Площадь бурлила народом. Она была торговая-преторговая. Гуманитарная помощь, прошедшая через многие руки перекупщиков, здесь уже обретала последнюю и предельную цену. Коробейники были представлены, как пишут газеты, лицами «кавказской», и даже «закавказской» национальности, а товар их – ленты-кружева-ботинки – преобразовался в презервативы, сигареты и жвачку. Иногда попадались и знакомые с детства лица подмосковных старушек, с их копеечным товаром, – сторублевой малиной и пятидесятирублевыми пионами. Инфляция неслась впереди прогресса.

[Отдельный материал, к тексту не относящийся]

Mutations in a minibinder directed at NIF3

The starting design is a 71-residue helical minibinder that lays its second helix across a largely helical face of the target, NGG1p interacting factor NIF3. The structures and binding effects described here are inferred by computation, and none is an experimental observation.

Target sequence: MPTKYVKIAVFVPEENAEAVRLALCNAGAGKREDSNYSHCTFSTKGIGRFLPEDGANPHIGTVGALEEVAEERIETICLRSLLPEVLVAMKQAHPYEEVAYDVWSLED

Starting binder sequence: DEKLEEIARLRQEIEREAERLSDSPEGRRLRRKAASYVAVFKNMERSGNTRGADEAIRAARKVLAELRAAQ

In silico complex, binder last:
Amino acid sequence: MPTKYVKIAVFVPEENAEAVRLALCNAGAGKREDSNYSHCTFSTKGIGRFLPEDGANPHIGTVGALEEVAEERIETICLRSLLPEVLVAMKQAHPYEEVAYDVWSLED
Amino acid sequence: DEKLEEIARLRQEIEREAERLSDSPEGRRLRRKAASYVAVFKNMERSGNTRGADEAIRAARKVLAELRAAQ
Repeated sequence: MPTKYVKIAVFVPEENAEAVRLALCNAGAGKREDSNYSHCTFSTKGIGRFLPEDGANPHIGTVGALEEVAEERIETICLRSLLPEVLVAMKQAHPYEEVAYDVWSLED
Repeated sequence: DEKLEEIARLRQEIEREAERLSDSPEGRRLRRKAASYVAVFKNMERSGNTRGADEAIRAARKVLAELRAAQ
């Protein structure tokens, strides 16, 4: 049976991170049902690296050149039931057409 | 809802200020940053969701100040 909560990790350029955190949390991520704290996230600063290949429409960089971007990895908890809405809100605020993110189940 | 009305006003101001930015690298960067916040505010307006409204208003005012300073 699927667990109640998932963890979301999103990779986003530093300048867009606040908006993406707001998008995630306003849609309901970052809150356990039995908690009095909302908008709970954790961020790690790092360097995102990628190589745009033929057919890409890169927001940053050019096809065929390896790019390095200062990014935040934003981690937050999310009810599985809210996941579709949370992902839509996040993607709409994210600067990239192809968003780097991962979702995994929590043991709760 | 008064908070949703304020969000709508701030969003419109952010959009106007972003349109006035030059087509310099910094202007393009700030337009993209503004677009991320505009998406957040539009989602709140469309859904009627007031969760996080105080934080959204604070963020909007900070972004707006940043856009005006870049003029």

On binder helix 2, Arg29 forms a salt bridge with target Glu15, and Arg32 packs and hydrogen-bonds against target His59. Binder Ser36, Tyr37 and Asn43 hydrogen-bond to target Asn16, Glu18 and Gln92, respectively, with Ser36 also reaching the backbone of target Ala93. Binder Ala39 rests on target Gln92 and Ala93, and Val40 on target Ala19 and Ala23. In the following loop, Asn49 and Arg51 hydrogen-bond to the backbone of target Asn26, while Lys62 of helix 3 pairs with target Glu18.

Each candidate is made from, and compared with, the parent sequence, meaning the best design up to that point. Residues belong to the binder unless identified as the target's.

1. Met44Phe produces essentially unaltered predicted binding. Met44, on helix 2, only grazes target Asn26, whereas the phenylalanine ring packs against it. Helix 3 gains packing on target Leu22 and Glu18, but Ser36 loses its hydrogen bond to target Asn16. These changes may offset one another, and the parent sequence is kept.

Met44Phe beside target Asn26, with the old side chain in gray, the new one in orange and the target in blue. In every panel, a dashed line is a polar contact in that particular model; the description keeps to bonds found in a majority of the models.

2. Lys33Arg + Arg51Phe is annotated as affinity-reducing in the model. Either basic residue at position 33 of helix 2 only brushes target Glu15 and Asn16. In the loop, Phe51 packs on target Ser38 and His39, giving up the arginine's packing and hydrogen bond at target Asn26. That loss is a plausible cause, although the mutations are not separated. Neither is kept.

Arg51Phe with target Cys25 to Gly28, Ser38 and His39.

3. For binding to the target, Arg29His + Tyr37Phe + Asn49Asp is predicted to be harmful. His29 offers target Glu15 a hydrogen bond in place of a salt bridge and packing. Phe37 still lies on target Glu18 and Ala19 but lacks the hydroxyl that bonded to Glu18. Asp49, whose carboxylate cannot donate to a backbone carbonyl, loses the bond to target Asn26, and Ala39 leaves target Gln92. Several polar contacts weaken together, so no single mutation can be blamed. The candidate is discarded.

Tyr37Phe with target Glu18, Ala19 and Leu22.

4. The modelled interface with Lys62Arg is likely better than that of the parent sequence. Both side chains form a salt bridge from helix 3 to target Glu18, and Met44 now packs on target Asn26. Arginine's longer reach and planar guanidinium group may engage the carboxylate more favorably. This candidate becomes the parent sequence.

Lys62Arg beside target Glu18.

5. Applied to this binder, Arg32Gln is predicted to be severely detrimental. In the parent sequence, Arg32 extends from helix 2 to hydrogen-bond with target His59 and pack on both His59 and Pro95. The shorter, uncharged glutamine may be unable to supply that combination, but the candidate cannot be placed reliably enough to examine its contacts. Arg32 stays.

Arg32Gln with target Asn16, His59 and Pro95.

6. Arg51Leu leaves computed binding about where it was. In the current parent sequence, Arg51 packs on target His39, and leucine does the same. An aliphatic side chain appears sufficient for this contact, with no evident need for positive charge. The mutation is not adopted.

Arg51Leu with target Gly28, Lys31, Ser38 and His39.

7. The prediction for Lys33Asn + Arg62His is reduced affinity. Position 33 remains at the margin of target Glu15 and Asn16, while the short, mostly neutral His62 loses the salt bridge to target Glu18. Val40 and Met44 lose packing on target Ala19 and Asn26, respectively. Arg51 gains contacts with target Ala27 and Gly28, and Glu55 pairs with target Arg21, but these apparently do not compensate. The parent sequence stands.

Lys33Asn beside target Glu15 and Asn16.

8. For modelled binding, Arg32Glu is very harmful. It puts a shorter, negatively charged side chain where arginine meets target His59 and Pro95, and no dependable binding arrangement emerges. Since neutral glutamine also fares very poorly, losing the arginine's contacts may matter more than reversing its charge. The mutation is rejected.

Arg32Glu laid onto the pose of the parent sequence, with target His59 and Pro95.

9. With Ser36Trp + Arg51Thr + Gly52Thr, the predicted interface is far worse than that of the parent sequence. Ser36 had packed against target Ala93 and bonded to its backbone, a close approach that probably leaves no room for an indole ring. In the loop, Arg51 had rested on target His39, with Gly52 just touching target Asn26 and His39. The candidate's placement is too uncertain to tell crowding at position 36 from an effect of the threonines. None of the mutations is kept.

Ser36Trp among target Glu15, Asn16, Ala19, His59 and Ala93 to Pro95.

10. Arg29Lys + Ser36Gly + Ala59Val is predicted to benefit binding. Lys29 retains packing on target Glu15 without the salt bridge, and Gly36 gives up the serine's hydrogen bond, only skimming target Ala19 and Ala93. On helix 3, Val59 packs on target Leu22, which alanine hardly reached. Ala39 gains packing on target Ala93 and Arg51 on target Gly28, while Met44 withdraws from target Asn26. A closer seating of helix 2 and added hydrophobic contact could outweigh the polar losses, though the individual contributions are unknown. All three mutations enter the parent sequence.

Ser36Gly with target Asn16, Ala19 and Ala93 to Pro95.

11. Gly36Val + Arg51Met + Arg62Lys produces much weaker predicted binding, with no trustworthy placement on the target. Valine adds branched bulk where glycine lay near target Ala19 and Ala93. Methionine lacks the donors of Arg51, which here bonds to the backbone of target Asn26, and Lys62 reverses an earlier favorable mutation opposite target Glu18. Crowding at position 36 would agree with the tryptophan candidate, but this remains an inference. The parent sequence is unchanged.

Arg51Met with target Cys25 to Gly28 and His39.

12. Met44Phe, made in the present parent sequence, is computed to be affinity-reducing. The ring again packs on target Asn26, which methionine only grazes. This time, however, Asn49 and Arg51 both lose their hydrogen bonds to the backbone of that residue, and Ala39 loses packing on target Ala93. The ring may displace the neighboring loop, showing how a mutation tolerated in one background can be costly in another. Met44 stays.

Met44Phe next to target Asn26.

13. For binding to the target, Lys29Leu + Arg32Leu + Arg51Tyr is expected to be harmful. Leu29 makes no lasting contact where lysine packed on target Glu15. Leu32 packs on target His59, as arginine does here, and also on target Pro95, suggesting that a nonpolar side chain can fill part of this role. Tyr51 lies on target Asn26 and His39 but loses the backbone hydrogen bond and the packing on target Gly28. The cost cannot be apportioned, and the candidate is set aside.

Нашла пригородную кассу. И остолбенела. Сон Феллини, видение Сальвадора Дали: у дверей кассы на мусорной урне, выкрашенной давно облинявшей серебрянкой, покачивая босыми грязными ногами, не достающими до земли, восседала фантастическая фигура – нищая старуха в серебрящемся от жира светло-сером плаще. Пышные седые волосы шевелились под слабым ветерком, а лицо ее было выкрашено серебряной краской, нос погуще, щеки пожиже… Она была неподвижна, глаза закрыты. Она не видела толпы, но и толпа, пробегающая мимо, не обращала на нее ровно никакого внимания.